Good for: People with good credit who want a clear due date for when their debt is paid off
Credible visit to compare personal loan rates from various lenders, without affecting your credit score.
4. Open a balance transfer card
Similar to a debt consolidation loan, it is possible use a balance transfer card to consolidate multiple sources of credit card debt. The key to getting the most out of a balance transfer card is to look for a card that offers you a 0% introductory April. You won’t have to pay any interest during that time, which can make it easier to pay off your debt faster.
But you’ll typically need good credit to qualify for a balance transfer card with a 0% April offer. And if you’re still carrying a balance at the end of the promotional period, you’ll start accruing interest at the card’s normal rate, which can be high.
Good for: People who can afford to pay the balance in full before the end of the introductory period in April
IS IT BETTER TO SAVE OR SAVE?
4 bad ways to manage credit card debt
Some debt repayment methods are far less helpful – and in some cases harmful – for getting out of credit card debt. You should avoid these four options if possible:
- Touching Home Equity – It is generally not a good idea to use a home loan to pay off credit card debt, even if such a loan may have a lower interest rate. A home loan is secured by your home. If you can’t pay off that debt, you could lose your home.
- Take out a 401 (k) loan – Borrowing money from your 401 (k) to pay off your credit card debt doesn’t just hurt your retirement savings progress. This move also translates into paying interest to borrow your money and the experience of automatic deductions on paychecks until the loan is repaid.
- Pursue debt repayment – Debt settlement companies claim they can help you pay off or renegotiate your debt to make it easier to repay. This is not something they can guarantee and they often charge high fees.
- Bankruptcy filing – Filing for bankruptcy may seem like a way to get a clean slate, but this process can seriously damage your credit. Bankruptcy stays on your credit report for seven to 10 years and can make it difficult to qualify for a product loan, get good interest rates, and even rent an apartment.
How to avoid credit card debt in the future
Once you’ve paid off $ 5,000 of credit card debt, it’s important to keep a clean slate. Here are some ways you can avoid credit card debt in the future:
- Understand how the debt occurred in the first place. To prevent debt from piling up again, think back to where the debt came from. Have you spent too much on unnecessary purchases? Is your rent too high? Did you lend too much money to friends? Try to get to the root of the problem so that you can avoid these problems in the future.
- Create or balance your budget. See where you can make improvements to your budget to prevent expenses from sneaking up on you again. Many free budget management tools are available online to help you keep track of your expenses.

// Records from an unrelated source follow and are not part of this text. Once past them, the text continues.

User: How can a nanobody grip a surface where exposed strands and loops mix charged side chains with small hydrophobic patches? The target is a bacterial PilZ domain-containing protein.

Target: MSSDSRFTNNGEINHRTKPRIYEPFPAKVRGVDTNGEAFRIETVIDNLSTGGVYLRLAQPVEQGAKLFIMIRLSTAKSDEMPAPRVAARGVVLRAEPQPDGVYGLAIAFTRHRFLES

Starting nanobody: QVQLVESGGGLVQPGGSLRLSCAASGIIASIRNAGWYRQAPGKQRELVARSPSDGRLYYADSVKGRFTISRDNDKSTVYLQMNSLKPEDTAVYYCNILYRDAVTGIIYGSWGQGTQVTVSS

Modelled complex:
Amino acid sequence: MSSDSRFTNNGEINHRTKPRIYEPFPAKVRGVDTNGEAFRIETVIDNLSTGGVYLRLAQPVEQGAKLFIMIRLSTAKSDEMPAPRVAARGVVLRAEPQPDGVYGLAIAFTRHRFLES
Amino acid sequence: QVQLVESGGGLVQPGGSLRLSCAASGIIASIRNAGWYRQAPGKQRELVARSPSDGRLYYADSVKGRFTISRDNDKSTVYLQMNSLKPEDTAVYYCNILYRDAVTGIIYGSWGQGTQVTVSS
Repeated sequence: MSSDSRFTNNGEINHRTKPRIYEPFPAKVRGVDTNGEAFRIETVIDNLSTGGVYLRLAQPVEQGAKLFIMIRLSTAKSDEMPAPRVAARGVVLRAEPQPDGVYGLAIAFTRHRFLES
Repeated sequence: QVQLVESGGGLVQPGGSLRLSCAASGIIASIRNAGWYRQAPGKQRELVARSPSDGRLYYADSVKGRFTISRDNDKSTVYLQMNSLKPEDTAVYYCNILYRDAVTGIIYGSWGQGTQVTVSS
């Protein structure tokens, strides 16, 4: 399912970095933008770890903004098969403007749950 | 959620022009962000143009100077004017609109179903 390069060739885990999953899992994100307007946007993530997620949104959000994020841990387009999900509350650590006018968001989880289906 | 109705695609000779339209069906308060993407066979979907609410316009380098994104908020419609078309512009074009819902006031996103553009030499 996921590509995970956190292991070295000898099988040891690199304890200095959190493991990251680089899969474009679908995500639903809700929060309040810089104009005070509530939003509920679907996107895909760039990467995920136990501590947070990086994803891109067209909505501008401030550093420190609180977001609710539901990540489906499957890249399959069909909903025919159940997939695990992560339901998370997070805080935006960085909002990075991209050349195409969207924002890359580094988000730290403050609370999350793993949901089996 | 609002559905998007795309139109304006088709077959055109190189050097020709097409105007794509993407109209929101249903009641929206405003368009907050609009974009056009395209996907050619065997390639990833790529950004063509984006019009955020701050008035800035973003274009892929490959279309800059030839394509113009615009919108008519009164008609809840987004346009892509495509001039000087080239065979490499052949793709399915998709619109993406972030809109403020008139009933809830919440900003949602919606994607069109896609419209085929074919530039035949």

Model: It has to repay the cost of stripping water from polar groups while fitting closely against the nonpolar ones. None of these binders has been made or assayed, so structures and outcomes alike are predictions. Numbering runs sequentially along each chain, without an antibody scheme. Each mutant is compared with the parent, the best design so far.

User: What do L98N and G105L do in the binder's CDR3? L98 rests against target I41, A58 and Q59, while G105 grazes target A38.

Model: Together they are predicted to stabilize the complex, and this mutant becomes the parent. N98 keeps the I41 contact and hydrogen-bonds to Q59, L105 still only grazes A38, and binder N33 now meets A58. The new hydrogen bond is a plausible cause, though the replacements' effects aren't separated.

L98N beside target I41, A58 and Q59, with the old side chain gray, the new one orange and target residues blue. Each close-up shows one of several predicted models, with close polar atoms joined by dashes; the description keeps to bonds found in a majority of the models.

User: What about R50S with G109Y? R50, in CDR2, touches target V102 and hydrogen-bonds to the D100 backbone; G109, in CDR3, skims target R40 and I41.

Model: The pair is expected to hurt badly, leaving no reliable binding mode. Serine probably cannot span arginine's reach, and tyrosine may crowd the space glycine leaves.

- Build an emergency fund. One way to avoid taking on high-interest credit card debt in the future is to have an emergency fund ready and waiting to help you when unexpected expenses arise, such as car repairs or medical bills. Try to save three to six months of living expenses in your emergency fund.
If you are ready to apply for a personal loan as a first step towards achieving your debt repayment goals, Credible allows you to quickly and easily compare personal loan rates to find one that works for your unique situation.